The functioning of any cell in our bodies, including bone marrow stem cells, depends on how their DNA is controlled. All cells have the same DNA code in them, but read this code in different ways. The code is divided into portions of information, like words in a sentence, called genes. Each gene tells the cell to do a different task, or make a different important component.

To understand why ageing has this effect, in a previous project we compared the genes are turned on and off in bone marrow stem cells obtained from young and old mice. We discovered that there are two sets of genes that seem to be more active in old bone marrow stem cells. To check that these genes were really important, we looked at the 'production' line of cell components that they code for. We found that if we tampered with these production lines, we were able to revert some of the age-related effects in the bone marrow cells.

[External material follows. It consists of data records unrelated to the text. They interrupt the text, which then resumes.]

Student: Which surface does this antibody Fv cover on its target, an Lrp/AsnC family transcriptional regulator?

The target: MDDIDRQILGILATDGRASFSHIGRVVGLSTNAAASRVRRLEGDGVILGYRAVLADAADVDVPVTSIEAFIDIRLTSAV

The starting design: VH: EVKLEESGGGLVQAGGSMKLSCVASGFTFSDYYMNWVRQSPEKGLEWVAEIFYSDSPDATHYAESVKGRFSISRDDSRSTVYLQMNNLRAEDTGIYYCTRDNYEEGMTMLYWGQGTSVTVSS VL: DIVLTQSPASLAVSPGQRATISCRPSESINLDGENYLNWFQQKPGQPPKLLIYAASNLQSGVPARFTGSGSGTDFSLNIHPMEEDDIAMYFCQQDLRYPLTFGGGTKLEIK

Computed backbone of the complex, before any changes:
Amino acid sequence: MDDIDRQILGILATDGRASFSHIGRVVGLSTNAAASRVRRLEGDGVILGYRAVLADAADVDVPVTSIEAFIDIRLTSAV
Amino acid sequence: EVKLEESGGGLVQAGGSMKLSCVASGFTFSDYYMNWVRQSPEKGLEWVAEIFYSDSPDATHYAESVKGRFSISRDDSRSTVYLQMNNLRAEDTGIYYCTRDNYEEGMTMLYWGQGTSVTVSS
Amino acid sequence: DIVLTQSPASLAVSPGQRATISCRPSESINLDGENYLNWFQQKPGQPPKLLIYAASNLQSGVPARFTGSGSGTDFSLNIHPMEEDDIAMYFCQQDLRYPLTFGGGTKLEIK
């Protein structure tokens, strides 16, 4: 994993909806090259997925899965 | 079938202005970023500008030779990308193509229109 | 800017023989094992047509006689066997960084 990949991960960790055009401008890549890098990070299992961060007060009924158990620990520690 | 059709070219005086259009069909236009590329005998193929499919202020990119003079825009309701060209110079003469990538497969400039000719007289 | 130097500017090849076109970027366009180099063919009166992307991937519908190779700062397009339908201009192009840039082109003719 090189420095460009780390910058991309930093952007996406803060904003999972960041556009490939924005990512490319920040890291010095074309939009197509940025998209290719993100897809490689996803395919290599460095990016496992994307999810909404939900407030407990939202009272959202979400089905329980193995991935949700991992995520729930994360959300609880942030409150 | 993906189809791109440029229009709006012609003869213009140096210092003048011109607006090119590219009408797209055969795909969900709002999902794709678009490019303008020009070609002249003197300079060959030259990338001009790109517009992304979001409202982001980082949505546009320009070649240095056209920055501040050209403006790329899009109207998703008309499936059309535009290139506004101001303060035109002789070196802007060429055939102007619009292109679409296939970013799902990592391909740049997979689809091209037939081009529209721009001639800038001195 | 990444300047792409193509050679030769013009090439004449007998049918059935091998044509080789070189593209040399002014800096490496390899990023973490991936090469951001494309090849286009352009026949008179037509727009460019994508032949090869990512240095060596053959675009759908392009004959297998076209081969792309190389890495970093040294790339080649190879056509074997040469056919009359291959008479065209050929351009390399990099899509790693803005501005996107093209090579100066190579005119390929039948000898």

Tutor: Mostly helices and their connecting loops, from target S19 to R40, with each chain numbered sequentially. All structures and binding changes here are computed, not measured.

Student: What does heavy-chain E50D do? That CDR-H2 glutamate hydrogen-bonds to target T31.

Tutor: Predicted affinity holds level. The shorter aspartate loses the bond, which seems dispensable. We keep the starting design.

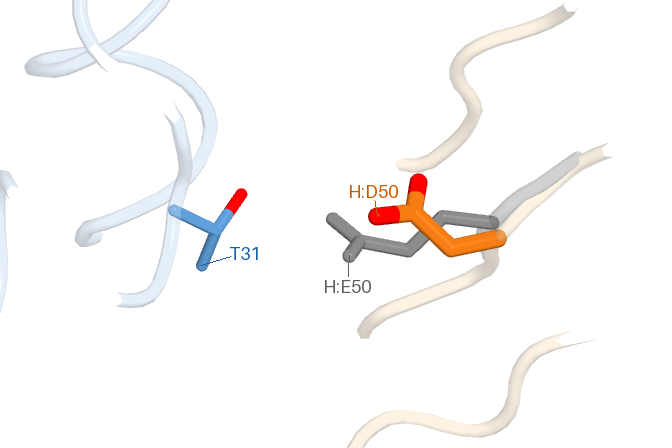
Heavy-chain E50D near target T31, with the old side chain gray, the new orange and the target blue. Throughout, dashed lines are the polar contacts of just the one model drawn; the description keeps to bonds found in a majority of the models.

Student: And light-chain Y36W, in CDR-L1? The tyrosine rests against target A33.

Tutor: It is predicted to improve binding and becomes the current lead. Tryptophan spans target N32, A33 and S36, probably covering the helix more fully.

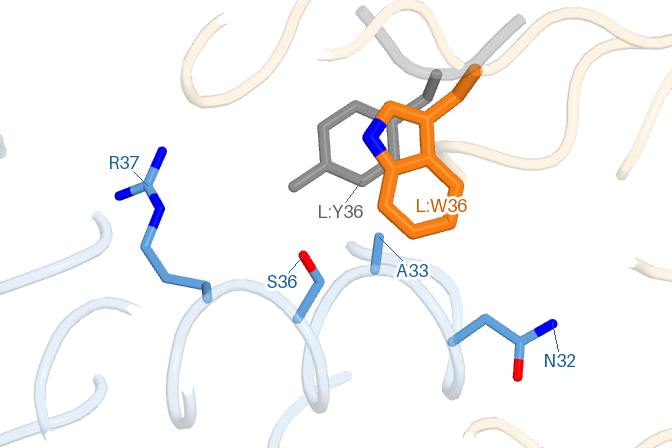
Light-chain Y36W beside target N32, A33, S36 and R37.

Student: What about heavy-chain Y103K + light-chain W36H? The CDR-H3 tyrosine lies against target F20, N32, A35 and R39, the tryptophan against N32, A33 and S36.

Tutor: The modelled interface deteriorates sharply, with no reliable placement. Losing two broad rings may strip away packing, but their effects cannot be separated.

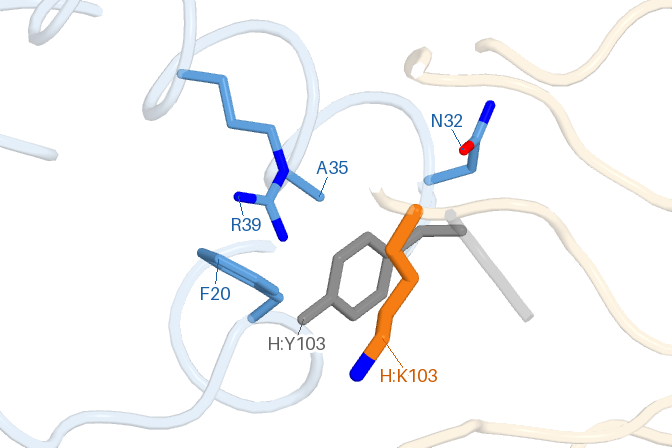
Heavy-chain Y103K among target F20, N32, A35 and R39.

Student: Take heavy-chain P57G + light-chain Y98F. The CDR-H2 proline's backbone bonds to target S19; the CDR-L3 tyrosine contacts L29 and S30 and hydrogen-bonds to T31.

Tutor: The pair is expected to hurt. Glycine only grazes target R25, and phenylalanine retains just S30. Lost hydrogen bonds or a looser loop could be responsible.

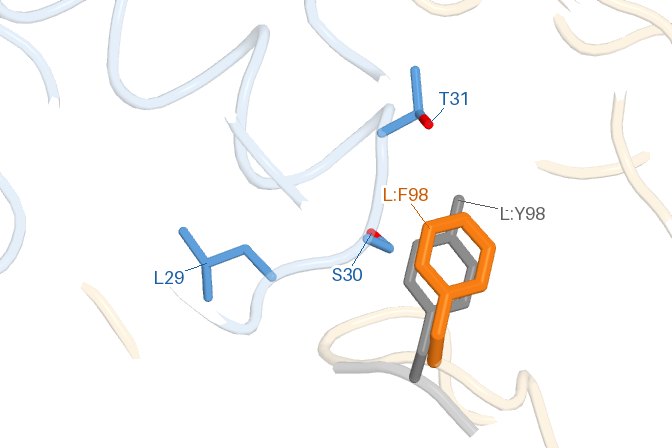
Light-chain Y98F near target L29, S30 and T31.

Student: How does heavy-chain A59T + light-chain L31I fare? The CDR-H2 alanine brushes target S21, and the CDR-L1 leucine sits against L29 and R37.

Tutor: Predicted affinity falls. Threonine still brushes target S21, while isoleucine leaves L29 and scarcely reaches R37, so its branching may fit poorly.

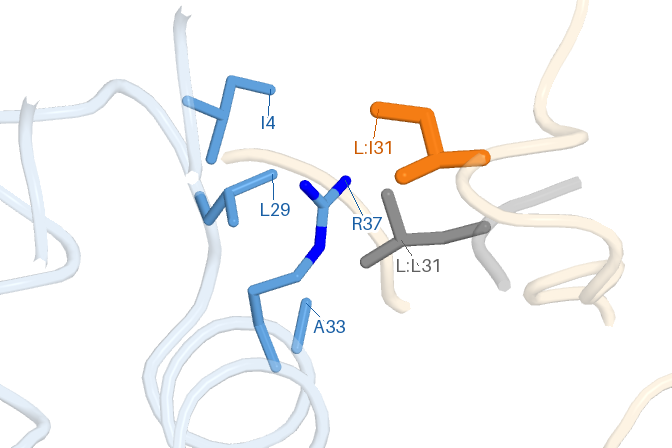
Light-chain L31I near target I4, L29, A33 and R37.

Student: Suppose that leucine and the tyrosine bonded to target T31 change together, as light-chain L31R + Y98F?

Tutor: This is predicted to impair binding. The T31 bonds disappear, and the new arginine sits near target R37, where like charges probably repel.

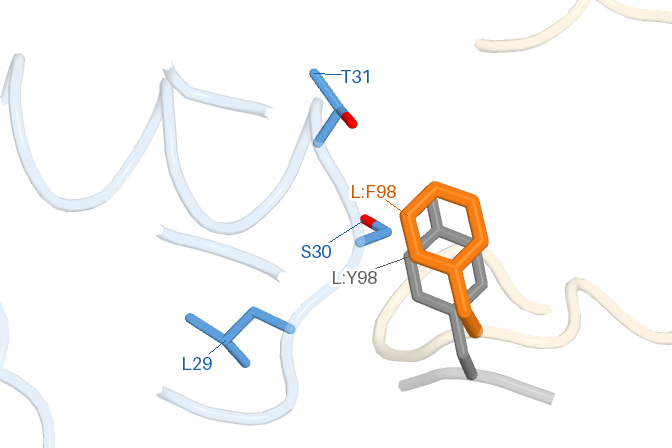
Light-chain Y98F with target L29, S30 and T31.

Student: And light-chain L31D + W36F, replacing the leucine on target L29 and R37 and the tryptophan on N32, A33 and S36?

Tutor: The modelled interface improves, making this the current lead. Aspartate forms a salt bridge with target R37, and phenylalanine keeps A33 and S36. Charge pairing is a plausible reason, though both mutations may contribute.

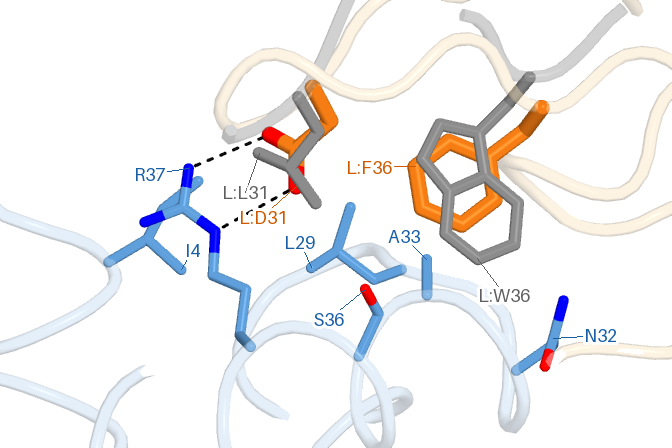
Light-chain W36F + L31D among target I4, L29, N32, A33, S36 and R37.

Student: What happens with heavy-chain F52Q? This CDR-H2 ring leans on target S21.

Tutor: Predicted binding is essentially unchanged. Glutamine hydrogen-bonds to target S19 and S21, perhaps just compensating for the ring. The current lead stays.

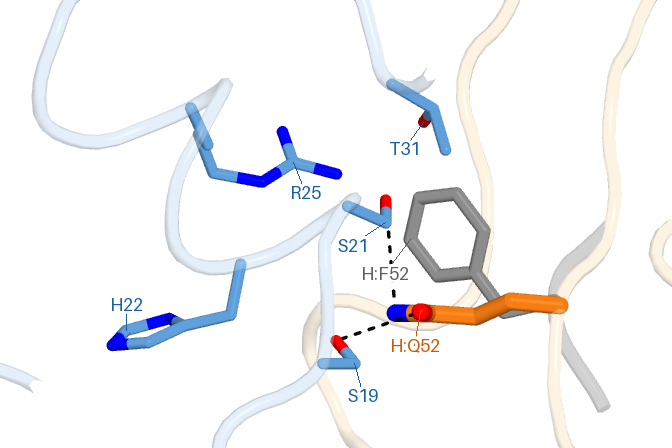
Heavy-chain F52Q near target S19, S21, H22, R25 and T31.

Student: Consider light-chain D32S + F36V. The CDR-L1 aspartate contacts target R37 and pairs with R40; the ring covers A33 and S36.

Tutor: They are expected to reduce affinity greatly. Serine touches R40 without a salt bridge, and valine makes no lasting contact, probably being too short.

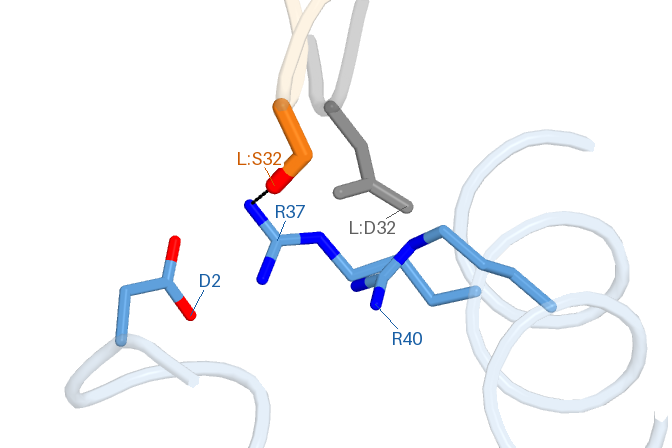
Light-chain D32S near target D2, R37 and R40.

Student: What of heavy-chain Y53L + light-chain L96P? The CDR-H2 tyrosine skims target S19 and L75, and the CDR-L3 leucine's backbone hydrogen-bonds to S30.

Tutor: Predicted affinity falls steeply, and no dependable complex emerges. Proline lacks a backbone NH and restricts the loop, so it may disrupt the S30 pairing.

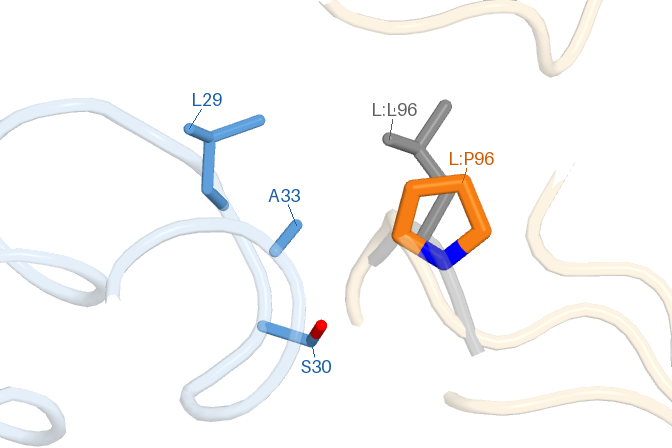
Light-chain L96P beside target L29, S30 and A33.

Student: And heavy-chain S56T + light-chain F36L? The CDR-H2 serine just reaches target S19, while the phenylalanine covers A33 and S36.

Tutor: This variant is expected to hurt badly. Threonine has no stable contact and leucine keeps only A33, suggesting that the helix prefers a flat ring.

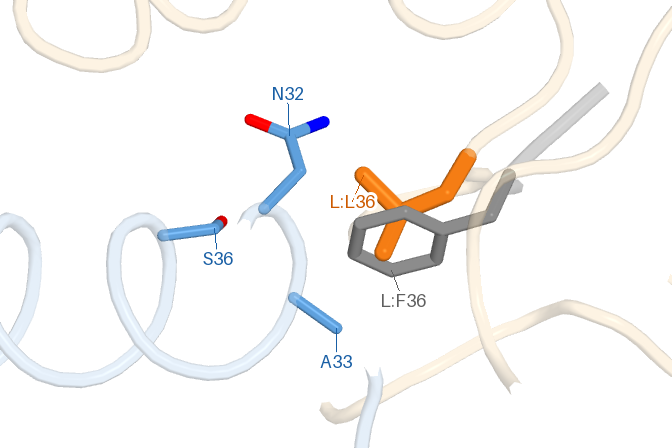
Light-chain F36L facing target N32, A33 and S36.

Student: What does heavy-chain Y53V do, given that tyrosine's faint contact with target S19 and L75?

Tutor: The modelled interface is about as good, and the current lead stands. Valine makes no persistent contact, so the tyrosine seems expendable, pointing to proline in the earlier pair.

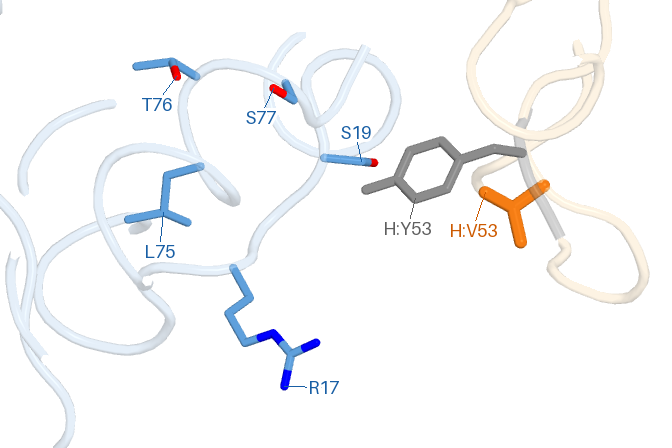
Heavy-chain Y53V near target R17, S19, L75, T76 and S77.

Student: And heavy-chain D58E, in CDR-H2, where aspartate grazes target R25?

In this project, we want to understand better how we can adjust these production lines to really revert the effects of ageing in bone marrow stem cells. In particular, we want to understand how tampering with one of these production lines (known as TGFbeta signalling pathway) can lead to an increased production of white blood cells and better protection against infections. We are also interested in understanding how tampering with both production pathways can increase the production of red blood cells.

Ultimately, we hope that by understanding better how these two production lines interfere with the normal work of bone marrow stem cells, we may be able to devise ways to reverse it, and hopefully help patients affected by these conditions.

Ageing of the hematopoietic system is associated with declining erythropoiesis and lymphopoiesis, leading to decreased adaptive immunity and frequent anemia, together contributing to multiple age-related morbidities, including cognitive decline, decreased muscle strength, cardiovascular problems and susceptibility to infection.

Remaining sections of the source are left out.